Your letter set me thinking about the pursuing purposes of God, and I remembered Francis Thompson’s “I fled him down the nights and down the days; I fled him down the arches of the years; I fled him down the labyrinthine ways Of my own mind; and in the midst of tears, I hid from him, and under running laughter. Adown Titanic glooms of chasmed fears, From those strong Feet that followed, followed after. But with unhurrying chase, And unperturbèd pace, Deliberate speed, majestic instancy, They beat, and a Voice beat, More instant than the Feet. …” And then, “I stand amid the dust of the mounded years—My mangled youth lies dead beneath the heap…. Yet ever and anon a trumpet sounds From the hid battlements of eternity; Those shaken mists unsettle, then Round the half glimpsed turrets slowly wash again, But not ere him who summoneth, I have first seen…. Now of that long pursuit Comes on at hand the bruit; That Voice is round me like a bursting sea….”1
Unhurrying pursuit; yes. It is we who refuse to be hurried. But it doe
sn’t tire his kindness out, and he gives us these fresh chances, and lays these plans, in “the exceeding riches of his grace in his kindness towards us.” All very odd. Why? That seems the enormous riddle of the human race and of God. Or, if not odd, very overwhelming.
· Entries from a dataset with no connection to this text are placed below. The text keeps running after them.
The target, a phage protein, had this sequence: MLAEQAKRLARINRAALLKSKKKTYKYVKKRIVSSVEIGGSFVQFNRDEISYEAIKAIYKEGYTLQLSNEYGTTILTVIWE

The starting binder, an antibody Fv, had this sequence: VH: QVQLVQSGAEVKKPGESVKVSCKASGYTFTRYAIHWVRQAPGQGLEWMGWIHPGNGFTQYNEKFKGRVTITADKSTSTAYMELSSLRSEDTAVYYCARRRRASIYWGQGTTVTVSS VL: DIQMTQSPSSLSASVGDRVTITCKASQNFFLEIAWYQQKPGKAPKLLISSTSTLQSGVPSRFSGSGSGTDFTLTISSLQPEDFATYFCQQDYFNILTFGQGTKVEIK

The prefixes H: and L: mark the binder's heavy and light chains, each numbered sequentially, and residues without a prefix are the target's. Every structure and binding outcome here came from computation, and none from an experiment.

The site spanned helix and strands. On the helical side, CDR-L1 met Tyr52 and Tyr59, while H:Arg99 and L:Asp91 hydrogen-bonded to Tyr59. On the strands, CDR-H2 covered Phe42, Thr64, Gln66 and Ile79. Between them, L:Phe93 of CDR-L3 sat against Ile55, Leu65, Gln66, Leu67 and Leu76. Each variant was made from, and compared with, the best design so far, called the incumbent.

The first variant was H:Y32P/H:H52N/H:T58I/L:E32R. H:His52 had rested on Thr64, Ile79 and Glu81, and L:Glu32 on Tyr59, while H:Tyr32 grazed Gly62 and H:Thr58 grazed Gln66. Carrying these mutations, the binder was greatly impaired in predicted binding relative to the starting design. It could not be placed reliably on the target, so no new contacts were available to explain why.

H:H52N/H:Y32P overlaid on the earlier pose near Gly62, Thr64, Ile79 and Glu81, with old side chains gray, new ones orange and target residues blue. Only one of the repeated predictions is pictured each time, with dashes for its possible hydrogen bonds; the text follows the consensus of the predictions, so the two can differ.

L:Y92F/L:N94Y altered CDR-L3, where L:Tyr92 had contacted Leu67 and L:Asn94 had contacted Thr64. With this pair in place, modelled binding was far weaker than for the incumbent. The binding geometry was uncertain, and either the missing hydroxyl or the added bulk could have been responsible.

Of course I am very sorry that I shall never see you in England; but I do understand how exhausting it would be, and it would be worse than anything to see you getting ill. I can imagine feeling as you describe, though actually I am a fairly happy traveller. But what a fuss those set over us have agreed to make about our getting about. The young scarcely believe me when I say that before 1914 we had no passports, let alone visas or currency restrictions. Driving down Spain, I could never get off from anywhere before about 10.30, because the hotel didn’t extract my passport from the police to whom they had sent it the night before, and who held on to it with the firmest Spanish apathy and tenaciousness. And the Americans putting half of us on Ellis Island for presumed un-American activities… [sic] All very irritating and wearing.
Fr. Wilkins said he knew a sister of mine in India.1 She works in a mission (S.P.G.)2 school at Ranchi. We are fond of each other, but quite unlike, and I suppose have less in common than I have with any of the rest of my family. She is devoted to her work and her untouchable pupils, and is very intelligent and good, and translates English books into a number of Indian dialects as easily as I could into French or Italian, which seems to me very admirable. No doubt Fr. Wilkins can do the same. When well enough, I want to attend Canon Raven’s (C. E. Raven, Master of Christ’s) Lent lectures on “Christianity in the world of modern science.” Biology is his subject, and he is interesting. We used to know him at Cambridge in old days. He is a pacifist. I think I am too.